A verified bug fix with:
- Root cause documentation
- Regression test
- Minimal code change
- Passing quality checks

Overview

This skill guides developers through a disciplined bug investigation and fix workflow with root cause analysis, verification, and regression prevention. It focuses on Go projects and emphasizes reproducible tests, minimal fixes, and quality checks to prevent regressions. The outcome is a verified bug fix with documentation and tests.

How this skill works

It starts by collecting symptoms, reproduction steps, frequency, and impact, then creates a minimal reproducible test demonstrating the failure. The workflow traces the code path, checks common causes (nil pointers, races, resource leaks, incorrect error handling, context issues), and applies a minimal, focused fix.

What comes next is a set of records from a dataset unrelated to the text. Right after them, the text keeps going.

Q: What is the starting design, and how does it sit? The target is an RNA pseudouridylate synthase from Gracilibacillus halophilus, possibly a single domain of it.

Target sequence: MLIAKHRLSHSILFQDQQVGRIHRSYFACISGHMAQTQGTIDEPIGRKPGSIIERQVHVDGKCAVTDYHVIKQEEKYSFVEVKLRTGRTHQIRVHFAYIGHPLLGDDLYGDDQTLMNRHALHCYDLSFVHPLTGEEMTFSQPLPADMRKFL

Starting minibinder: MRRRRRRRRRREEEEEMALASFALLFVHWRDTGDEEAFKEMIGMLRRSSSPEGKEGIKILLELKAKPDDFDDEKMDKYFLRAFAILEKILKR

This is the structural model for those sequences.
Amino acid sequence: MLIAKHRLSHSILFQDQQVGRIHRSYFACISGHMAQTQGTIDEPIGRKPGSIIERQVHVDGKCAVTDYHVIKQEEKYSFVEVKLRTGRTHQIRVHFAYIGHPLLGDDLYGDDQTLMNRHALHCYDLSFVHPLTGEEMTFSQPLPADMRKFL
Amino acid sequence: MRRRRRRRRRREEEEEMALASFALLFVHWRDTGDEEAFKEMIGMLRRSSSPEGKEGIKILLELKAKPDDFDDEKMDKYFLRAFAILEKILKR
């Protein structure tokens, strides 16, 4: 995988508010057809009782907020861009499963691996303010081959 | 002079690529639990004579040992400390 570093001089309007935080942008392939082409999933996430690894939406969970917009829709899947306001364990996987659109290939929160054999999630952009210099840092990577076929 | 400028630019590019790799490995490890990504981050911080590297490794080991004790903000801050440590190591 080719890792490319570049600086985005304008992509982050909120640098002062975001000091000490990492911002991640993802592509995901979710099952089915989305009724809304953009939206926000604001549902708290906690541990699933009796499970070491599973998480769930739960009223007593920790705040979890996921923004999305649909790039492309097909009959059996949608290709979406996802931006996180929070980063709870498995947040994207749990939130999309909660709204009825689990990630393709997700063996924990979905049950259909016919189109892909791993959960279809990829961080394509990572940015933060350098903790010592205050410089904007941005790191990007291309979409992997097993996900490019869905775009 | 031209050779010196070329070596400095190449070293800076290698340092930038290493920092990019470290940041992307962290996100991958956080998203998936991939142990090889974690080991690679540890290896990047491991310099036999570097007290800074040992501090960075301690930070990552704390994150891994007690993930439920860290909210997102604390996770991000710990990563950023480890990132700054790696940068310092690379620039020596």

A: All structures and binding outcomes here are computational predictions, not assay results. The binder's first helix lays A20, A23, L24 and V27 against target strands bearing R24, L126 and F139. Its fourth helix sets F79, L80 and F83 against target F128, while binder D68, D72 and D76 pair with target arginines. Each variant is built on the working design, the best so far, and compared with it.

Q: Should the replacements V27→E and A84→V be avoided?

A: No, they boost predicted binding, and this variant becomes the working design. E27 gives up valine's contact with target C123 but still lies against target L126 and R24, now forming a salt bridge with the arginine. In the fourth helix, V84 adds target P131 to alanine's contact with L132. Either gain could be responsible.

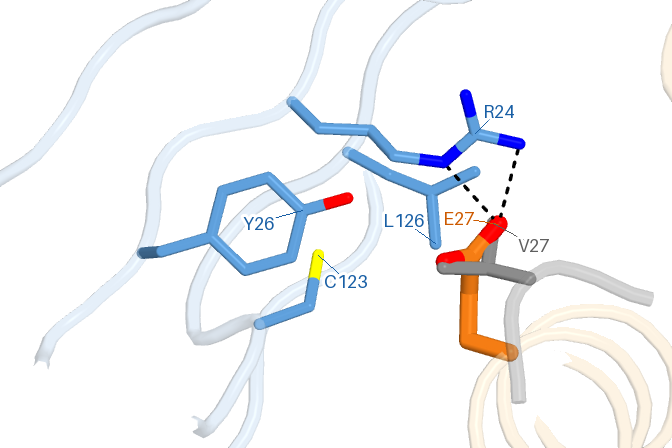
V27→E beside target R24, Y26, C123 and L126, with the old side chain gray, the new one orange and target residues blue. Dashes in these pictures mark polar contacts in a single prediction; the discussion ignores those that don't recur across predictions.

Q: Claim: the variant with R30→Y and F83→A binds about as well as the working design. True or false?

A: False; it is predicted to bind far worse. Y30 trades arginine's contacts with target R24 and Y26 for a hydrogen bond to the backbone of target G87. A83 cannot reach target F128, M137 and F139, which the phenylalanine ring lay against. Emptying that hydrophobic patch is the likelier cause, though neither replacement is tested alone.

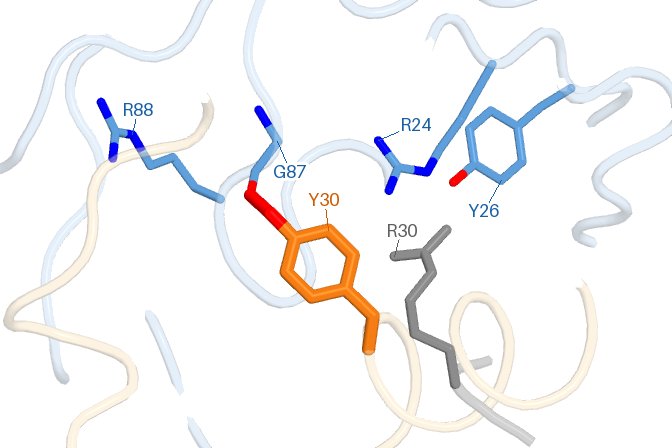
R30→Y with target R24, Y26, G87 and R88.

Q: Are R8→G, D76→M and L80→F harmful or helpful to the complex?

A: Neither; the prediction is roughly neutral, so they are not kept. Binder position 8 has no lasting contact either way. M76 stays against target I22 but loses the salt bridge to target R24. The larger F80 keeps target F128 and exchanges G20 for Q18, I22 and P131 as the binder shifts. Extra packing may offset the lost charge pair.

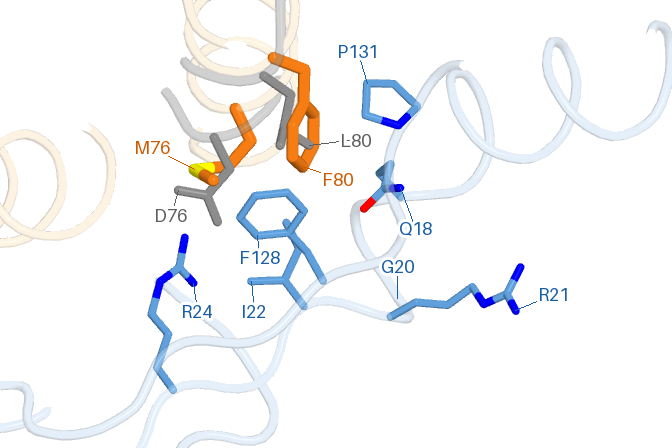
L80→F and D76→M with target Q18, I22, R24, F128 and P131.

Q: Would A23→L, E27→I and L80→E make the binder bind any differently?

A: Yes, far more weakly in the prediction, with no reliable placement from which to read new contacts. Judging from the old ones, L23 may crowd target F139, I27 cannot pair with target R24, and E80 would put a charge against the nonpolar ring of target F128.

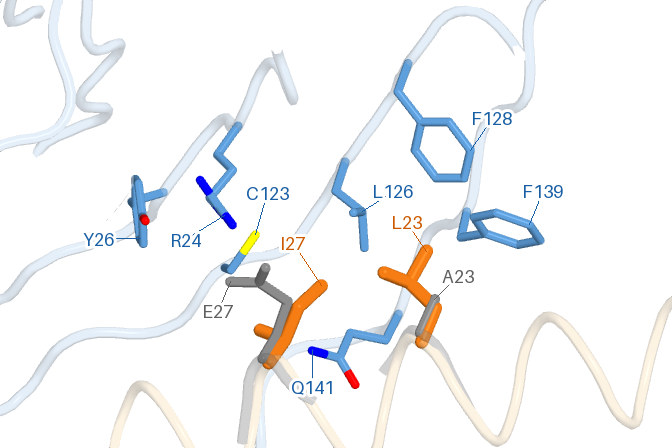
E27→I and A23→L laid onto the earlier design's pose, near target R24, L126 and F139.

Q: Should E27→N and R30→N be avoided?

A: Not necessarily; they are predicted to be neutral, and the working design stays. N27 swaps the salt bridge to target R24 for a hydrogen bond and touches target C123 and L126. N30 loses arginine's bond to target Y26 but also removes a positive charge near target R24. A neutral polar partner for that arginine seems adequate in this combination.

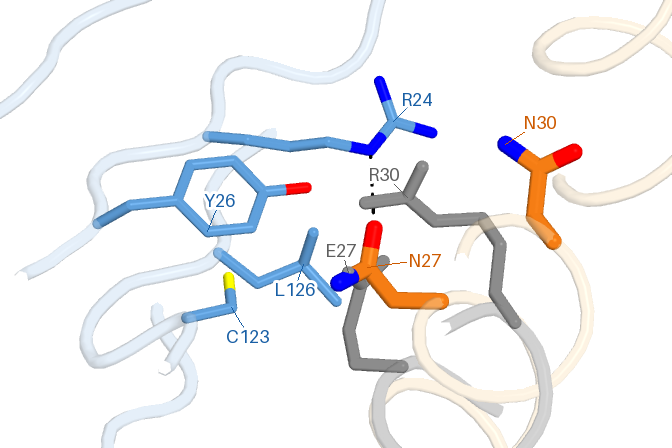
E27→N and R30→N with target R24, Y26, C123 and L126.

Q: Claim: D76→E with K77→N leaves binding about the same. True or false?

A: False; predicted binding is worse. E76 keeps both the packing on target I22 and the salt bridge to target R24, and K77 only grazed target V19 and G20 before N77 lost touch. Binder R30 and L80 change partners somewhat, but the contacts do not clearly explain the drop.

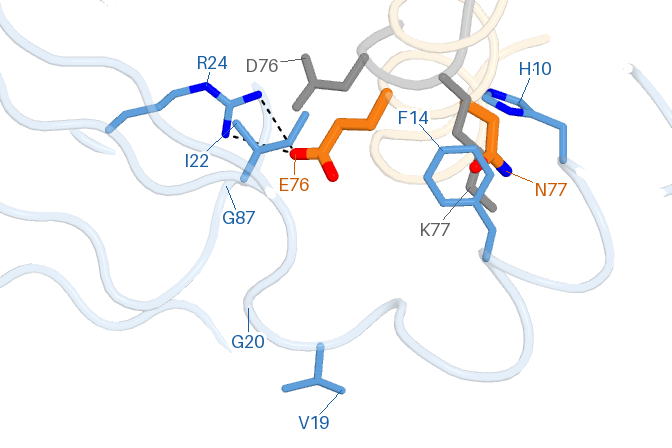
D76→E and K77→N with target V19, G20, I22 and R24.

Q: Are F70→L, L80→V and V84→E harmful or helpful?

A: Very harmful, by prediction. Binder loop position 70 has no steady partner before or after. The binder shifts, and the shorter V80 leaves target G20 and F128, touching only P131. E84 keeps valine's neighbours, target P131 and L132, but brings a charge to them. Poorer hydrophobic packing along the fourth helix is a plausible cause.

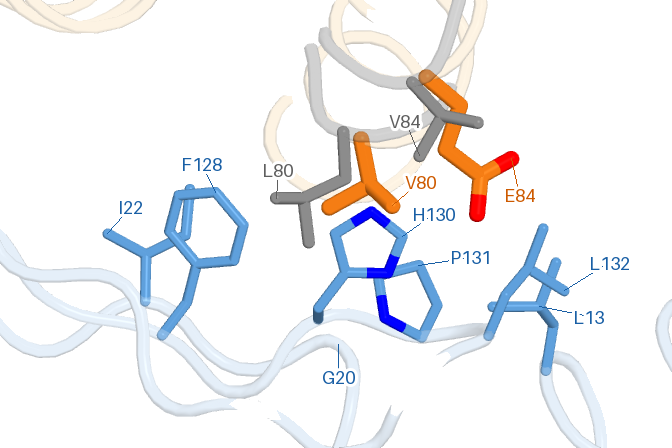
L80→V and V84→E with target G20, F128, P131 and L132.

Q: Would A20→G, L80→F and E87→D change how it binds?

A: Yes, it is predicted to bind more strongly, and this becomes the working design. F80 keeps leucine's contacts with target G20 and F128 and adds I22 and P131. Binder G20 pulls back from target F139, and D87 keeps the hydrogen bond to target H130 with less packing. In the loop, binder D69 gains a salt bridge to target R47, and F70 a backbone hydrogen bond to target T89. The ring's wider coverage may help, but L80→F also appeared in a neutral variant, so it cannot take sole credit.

After implementing the fix, you add a regression test, run formatting/linting and race-detection tests, and document the root cause and commit message.

When to use it

  • When a bug report includes unexpected behavior or crashes in a Go service
  • When you can reproduce the failure or gather logs/traces to reproduce
  • When a change requires root cause analysis before broad refactoring
  • When intermittent or race-like failures occur and need systematic diagnosis

Best practices

  • Write a minimal reproduction test before coding the fix (TDD)
  • Document root cause, location, why it happened, and the planned fix before changing code
  • Make the fix minimal and focused; avoid unrelated refactors in the same change
  • Add regression tests that capture the specific conditions that triggered the bug
  • Run go test -race and CI checks; include linting and formatting steps

Example use cases

  • Fix a nil pointer panic by adding defensive nil checks and a test that reproduces the panic
  • Resolve an intermittent race by protecting shared state with a mutex and adding a deterministic regression test
  • Address a hang caused by context cancellation not being respected and add tests that simulate ctx.Done()
  • Patch incorrect error handling where errors were dropped, add propagation, and include a test asserting the propagated error

FAQ

What if I can't reproduce the bug locally?

Gather logs, traces, and exact inputs; try to create a minimal environment that mimics production conditions or add instrumentation to capture state when the bug occurs.

How large should the fix be?

Keep changes minimal and focused on the root cause. Avoid unrelated refactors in the same commit; add defensive checks or locking patterns only where necessary and justify them in the commit message.